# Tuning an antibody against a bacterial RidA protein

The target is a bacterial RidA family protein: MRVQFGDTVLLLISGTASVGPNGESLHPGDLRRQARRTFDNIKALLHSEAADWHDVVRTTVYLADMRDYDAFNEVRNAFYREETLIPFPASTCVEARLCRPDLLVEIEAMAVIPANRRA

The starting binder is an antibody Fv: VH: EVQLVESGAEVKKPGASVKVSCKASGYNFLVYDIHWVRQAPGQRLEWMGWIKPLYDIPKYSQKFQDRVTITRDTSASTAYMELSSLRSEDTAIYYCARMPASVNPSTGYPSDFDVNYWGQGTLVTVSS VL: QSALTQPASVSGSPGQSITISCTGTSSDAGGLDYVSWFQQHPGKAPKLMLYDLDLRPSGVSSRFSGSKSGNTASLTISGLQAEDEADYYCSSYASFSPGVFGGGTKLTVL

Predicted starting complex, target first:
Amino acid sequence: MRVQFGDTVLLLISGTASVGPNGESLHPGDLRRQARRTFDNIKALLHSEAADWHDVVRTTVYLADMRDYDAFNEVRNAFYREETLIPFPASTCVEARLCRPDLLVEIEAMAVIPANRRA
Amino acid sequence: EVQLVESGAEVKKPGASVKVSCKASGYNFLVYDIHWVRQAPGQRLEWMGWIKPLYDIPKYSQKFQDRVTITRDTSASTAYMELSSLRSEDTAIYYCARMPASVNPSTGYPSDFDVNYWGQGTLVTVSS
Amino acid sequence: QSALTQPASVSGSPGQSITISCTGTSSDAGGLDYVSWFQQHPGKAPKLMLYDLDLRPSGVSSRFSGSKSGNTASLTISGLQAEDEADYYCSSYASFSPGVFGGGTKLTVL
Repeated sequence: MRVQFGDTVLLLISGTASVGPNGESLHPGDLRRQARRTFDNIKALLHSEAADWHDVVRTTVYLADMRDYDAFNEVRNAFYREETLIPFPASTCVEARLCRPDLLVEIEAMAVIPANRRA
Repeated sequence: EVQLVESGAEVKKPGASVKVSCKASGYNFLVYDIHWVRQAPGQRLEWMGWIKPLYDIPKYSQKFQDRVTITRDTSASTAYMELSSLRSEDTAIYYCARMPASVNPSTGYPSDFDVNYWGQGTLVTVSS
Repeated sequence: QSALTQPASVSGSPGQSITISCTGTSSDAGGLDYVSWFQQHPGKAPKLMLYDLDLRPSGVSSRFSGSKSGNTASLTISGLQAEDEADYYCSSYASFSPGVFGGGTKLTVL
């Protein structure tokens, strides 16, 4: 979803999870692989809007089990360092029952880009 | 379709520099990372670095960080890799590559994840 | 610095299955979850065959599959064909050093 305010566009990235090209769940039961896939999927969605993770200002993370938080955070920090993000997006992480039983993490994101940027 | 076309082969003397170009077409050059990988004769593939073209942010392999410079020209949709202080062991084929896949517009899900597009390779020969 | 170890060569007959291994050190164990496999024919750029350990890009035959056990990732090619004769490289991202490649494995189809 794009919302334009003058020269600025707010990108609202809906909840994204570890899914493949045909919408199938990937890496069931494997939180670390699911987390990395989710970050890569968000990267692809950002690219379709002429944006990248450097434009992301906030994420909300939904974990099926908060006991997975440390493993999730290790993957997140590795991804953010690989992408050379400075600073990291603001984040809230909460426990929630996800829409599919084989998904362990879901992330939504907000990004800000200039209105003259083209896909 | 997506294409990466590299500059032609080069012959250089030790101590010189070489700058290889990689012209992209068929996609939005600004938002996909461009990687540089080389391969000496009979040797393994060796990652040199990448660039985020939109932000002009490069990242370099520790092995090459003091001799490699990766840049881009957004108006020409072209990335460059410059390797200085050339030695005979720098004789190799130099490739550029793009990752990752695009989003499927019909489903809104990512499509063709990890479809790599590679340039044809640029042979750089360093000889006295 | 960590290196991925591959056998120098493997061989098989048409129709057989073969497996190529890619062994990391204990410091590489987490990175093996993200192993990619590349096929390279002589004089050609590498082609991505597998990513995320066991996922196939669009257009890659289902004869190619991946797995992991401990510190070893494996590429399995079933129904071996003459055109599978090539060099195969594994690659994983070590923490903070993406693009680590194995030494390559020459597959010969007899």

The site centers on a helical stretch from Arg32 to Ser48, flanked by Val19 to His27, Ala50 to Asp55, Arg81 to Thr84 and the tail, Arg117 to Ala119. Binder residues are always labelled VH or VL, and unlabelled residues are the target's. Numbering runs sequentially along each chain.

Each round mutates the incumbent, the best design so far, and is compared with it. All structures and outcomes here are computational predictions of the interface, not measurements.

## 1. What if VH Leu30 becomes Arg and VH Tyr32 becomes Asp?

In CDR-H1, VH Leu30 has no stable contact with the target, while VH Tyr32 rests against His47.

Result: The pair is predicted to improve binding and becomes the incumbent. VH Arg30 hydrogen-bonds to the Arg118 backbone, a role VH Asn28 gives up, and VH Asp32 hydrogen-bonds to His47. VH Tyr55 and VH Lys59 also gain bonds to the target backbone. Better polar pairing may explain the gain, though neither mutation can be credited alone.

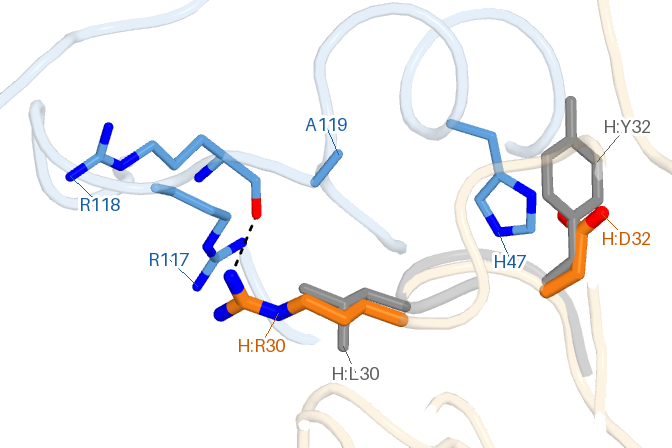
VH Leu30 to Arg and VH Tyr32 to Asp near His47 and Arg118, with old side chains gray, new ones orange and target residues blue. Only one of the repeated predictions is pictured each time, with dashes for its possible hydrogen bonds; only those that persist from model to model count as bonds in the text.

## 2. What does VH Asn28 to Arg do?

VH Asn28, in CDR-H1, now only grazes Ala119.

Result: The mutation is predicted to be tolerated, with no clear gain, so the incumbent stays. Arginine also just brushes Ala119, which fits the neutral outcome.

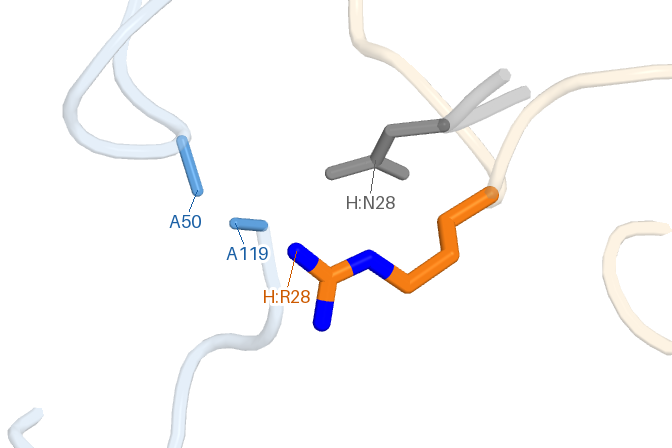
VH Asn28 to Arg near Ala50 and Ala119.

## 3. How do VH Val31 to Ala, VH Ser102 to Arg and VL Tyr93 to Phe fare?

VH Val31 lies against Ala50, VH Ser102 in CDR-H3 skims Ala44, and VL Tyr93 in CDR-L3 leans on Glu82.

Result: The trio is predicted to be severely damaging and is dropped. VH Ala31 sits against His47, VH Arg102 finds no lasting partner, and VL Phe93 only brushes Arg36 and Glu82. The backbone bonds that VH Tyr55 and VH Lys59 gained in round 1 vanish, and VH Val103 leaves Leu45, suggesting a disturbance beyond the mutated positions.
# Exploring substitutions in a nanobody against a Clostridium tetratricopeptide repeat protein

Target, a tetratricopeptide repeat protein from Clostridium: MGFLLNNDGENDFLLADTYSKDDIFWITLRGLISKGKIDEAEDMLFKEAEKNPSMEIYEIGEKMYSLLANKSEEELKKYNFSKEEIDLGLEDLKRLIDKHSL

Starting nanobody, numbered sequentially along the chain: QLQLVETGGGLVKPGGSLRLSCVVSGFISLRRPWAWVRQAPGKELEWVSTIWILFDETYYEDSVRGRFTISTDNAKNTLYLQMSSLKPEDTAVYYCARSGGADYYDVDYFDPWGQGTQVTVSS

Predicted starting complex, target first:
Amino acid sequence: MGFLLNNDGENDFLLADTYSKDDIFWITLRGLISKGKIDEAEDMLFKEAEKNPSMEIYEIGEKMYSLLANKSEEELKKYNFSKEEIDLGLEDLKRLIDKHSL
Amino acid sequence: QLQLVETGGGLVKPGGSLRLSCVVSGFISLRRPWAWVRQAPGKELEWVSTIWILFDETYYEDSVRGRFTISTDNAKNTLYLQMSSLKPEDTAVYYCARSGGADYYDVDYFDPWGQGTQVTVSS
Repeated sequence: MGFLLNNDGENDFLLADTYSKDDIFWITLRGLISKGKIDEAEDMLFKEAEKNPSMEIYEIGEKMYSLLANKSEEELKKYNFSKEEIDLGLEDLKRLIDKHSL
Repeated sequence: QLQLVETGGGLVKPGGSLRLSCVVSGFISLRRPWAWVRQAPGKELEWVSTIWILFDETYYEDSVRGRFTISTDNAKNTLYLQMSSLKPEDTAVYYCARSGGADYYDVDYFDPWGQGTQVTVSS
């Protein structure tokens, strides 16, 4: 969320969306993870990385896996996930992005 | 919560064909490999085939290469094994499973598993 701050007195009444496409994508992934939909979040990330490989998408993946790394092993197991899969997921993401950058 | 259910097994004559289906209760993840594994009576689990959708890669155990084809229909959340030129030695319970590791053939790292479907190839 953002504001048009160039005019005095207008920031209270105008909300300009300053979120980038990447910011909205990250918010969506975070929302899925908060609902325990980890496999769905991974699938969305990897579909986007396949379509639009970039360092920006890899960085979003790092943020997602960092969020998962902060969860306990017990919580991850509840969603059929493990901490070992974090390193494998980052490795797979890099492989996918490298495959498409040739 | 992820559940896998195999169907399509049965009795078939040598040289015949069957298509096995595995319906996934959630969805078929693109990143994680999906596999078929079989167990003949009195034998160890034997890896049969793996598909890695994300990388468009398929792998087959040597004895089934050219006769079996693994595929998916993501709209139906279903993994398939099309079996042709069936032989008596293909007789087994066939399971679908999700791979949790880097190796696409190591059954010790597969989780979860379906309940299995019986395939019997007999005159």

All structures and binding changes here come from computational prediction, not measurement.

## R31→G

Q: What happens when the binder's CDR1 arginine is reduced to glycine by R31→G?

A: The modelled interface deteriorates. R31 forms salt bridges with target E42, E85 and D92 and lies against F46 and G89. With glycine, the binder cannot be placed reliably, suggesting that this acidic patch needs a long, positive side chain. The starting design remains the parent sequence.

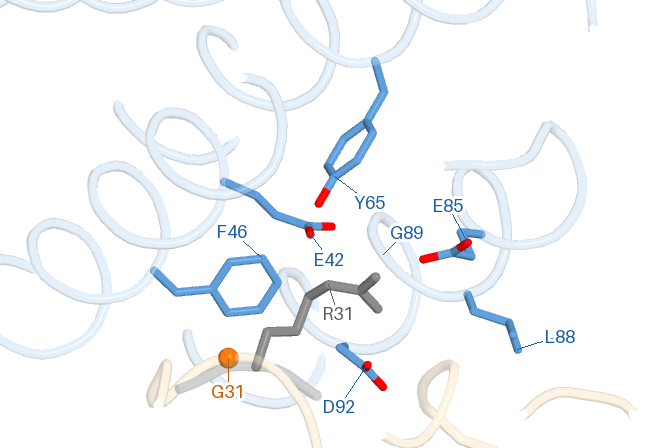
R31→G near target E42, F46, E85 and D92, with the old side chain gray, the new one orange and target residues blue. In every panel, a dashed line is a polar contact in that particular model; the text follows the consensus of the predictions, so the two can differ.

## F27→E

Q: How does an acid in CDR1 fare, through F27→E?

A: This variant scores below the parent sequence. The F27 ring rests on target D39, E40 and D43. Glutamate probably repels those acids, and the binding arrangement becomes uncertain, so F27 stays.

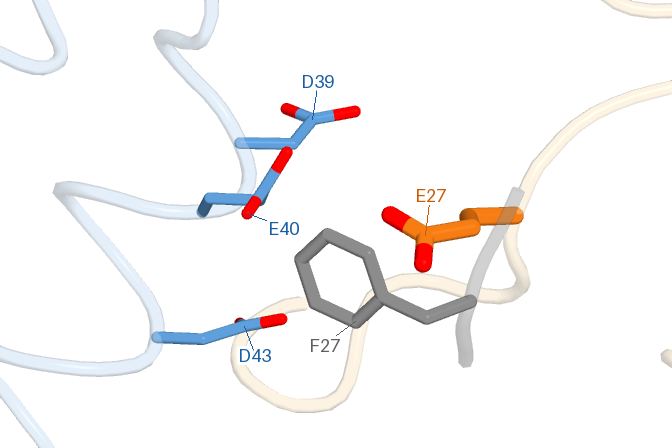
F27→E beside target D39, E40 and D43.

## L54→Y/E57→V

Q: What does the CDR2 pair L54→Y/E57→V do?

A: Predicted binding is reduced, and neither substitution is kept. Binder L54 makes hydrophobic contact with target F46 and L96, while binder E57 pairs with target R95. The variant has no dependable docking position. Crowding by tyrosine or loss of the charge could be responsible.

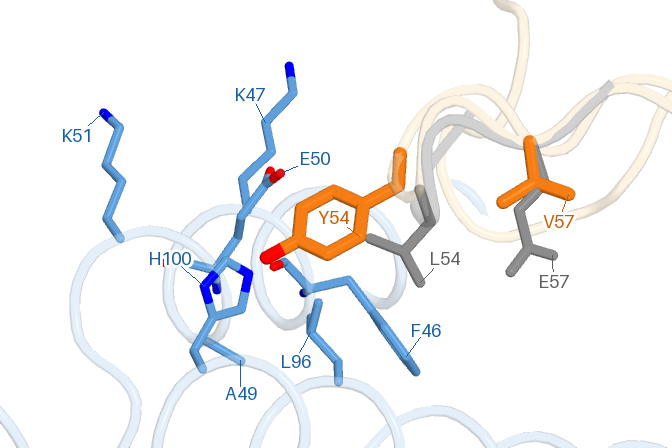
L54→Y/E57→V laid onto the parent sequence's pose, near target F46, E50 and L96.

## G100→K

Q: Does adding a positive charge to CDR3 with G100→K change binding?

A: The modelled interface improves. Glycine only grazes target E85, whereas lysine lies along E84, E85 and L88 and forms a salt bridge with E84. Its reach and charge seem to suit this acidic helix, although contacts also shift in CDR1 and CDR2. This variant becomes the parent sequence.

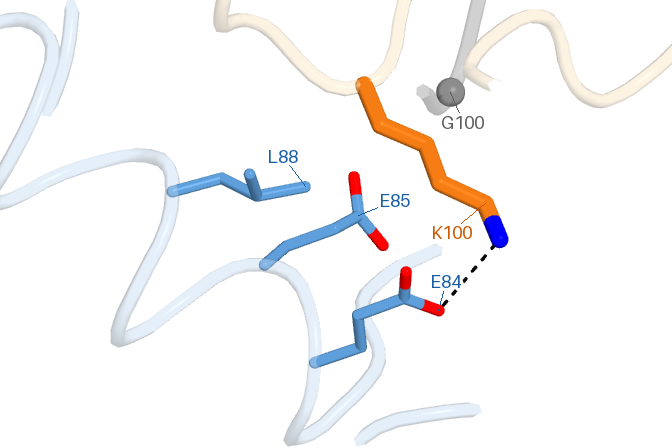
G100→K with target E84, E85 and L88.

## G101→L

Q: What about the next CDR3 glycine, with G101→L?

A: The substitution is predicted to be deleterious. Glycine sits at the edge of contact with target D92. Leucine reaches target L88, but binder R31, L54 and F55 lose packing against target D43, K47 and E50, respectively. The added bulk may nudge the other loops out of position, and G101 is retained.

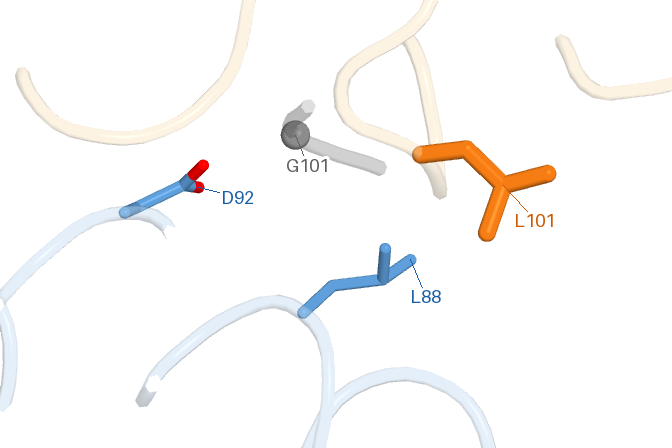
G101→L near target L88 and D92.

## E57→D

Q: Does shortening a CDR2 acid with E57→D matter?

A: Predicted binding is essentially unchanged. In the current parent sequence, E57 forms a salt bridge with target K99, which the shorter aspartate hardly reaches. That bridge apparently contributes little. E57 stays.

= = =

--- Required work ---
Counting every line of the records above that has the word "Amino", state the total and give nothing besides it.

--- Response area ---
5